Exercise description -> Copy each line containing the word "single" from the records that follow, please.

Records excerpted from a collection ->
· · · · ·
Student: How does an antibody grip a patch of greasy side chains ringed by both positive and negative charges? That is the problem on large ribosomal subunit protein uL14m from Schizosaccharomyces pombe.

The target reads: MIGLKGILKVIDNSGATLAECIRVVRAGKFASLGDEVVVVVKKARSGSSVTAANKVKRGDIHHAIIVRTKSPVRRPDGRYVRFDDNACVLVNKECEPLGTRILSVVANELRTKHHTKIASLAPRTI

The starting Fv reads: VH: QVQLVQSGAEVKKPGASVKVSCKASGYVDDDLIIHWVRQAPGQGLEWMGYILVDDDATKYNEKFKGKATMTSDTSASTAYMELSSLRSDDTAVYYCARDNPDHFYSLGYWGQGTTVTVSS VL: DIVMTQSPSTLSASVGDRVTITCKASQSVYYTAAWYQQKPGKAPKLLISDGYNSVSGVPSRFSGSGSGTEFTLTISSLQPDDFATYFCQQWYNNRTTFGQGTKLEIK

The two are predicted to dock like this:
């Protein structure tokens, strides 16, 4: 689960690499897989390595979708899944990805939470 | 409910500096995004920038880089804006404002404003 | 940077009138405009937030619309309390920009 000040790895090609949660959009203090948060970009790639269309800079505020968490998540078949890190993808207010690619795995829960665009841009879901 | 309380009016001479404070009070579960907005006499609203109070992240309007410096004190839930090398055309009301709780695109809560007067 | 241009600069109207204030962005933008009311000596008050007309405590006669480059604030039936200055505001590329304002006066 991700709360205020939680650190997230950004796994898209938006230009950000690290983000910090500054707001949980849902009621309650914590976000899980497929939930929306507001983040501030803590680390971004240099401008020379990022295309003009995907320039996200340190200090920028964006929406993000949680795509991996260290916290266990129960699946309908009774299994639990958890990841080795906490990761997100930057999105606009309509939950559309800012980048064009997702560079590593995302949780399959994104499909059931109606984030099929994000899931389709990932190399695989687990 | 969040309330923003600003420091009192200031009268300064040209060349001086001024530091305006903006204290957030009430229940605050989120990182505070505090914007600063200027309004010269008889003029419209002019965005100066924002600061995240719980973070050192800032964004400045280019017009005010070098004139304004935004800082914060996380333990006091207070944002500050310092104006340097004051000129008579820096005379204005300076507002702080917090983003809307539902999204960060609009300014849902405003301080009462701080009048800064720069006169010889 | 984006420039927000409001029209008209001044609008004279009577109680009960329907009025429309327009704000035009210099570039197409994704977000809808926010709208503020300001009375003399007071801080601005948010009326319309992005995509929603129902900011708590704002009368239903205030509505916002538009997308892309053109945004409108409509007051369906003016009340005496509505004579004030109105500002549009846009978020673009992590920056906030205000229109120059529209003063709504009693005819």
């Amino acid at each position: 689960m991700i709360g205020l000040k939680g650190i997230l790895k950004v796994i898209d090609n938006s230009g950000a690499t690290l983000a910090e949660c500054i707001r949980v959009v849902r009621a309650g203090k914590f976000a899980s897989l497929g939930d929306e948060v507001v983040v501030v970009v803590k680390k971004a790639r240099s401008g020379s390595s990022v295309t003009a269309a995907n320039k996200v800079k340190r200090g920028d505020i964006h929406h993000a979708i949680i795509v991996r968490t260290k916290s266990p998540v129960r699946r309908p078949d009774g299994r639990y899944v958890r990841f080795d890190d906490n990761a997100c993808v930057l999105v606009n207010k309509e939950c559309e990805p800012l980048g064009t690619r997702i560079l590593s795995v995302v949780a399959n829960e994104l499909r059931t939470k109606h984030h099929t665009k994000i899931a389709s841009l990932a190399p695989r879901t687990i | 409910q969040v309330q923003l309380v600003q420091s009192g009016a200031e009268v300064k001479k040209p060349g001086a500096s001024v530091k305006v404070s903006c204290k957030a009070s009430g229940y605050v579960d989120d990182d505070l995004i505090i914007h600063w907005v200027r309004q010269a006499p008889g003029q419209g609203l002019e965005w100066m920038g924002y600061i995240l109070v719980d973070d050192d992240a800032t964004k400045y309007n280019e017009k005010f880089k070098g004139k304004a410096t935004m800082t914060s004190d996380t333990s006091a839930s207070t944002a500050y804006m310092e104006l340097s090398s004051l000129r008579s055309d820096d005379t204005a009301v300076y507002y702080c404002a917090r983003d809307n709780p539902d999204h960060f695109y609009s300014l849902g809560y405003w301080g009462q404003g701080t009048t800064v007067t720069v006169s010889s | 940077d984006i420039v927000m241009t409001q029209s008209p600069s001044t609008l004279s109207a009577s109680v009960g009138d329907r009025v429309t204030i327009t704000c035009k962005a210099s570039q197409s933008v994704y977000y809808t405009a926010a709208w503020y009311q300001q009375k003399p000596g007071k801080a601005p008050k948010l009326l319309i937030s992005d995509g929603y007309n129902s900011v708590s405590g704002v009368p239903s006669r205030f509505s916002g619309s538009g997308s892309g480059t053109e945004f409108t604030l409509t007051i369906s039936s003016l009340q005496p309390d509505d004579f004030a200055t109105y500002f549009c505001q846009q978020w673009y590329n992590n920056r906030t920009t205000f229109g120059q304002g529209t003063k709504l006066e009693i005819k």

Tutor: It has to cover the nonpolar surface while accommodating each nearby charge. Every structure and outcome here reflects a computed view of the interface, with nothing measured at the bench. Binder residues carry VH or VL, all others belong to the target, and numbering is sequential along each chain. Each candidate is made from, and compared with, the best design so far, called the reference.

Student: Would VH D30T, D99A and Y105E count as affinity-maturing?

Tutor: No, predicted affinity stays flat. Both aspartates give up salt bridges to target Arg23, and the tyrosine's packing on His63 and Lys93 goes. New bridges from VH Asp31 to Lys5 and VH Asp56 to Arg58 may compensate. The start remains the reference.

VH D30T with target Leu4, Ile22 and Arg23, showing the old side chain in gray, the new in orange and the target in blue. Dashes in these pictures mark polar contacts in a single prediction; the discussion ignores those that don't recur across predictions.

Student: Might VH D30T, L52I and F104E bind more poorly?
· · · · ·
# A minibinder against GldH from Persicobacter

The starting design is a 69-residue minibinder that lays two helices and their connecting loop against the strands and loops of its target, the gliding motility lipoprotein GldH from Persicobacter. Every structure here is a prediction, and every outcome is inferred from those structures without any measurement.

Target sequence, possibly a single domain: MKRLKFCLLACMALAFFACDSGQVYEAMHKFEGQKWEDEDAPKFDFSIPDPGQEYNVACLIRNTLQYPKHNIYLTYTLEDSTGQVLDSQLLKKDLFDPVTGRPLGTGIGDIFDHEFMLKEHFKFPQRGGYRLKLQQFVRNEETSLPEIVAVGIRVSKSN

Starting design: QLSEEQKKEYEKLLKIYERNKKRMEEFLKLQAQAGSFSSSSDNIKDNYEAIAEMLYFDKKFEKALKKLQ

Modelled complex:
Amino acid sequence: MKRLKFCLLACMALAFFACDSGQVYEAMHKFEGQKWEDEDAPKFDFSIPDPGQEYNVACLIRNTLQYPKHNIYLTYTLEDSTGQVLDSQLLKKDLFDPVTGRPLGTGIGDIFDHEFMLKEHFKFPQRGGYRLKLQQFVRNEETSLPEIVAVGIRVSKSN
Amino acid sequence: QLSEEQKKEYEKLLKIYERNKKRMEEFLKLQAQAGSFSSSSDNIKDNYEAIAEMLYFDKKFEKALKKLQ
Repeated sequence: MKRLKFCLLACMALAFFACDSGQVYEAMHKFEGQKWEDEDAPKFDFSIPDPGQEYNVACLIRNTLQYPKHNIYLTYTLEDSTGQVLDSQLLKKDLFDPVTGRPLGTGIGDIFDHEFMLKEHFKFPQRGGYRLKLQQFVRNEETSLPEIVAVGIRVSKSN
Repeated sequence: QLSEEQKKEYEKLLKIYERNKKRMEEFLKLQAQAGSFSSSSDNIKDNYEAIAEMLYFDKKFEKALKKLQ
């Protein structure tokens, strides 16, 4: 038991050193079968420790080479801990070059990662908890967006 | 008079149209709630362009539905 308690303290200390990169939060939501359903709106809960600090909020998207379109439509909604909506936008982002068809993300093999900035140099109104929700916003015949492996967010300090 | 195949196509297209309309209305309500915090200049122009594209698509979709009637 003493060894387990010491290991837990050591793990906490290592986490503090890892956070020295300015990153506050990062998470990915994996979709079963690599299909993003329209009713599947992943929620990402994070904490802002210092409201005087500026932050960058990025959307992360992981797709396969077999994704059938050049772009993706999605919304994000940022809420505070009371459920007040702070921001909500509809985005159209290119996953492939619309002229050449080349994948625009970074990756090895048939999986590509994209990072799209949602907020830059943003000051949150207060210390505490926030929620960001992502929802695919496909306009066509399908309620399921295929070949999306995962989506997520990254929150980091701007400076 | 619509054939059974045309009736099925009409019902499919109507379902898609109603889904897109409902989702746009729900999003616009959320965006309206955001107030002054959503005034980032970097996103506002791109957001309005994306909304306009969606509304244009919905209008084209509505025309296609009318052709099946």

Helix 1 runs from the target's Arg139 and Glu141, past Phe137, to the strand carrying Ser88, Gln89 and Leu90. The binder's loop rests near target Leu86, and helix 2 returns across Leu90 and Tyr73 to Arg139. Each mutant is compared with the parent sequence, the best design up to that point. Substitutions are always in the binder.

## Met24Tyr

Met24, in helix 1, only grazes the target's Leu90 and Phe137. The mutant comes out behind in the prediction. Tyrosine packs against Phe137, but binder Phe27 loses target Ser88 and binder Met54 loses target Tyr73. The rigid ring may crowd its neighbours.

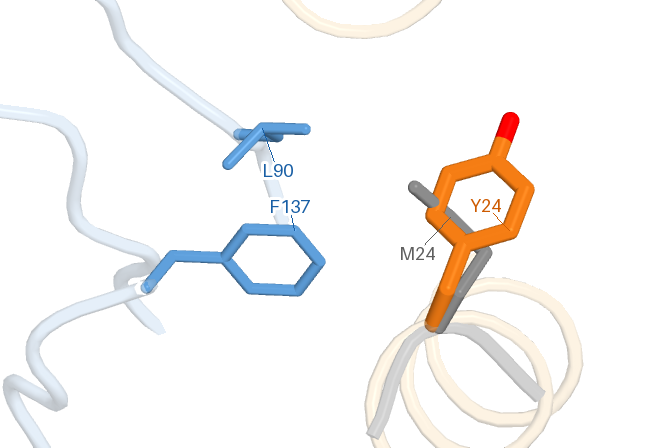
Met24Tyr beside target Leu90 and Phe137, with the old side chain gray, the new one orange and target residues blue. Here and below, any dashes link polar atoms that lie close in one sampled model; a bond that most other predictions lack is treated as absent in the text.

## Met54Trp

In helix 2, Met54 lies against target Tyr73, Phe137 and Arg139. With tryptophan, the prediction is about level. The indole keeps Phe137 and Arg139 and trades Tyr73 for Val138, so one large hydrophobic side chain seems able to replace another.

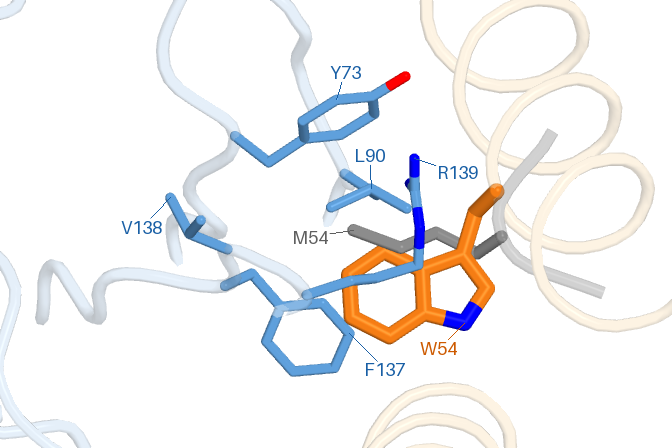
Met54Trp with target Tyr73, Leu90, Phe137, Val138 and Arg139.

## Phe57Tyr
· · · · ·
Exercise solution ->
VH D30T with target Leu4, Ile22 and Arg23, showing the old side chain in gray, the new in orange and the target in blue. Dashes in these pictures mark polar contacts in a single prediction; the discussion ignores those that don't recur across predictions.
Target sequence, possibly a single domain: MKRLKFCLLACMALAFFACDSGQVYEAMHKFEGQKWEDEDAPKFDFSIPDPGQEYNVACLIRNTLQYPKHNIYLTYTLEDSTGQVLDSQLLKKDLFDPVTGRPLGTGIGDIFDHEFMLKEHFKFPQRGGYRLKLQQFVRNEETSLPEIVAVGIRVSKSN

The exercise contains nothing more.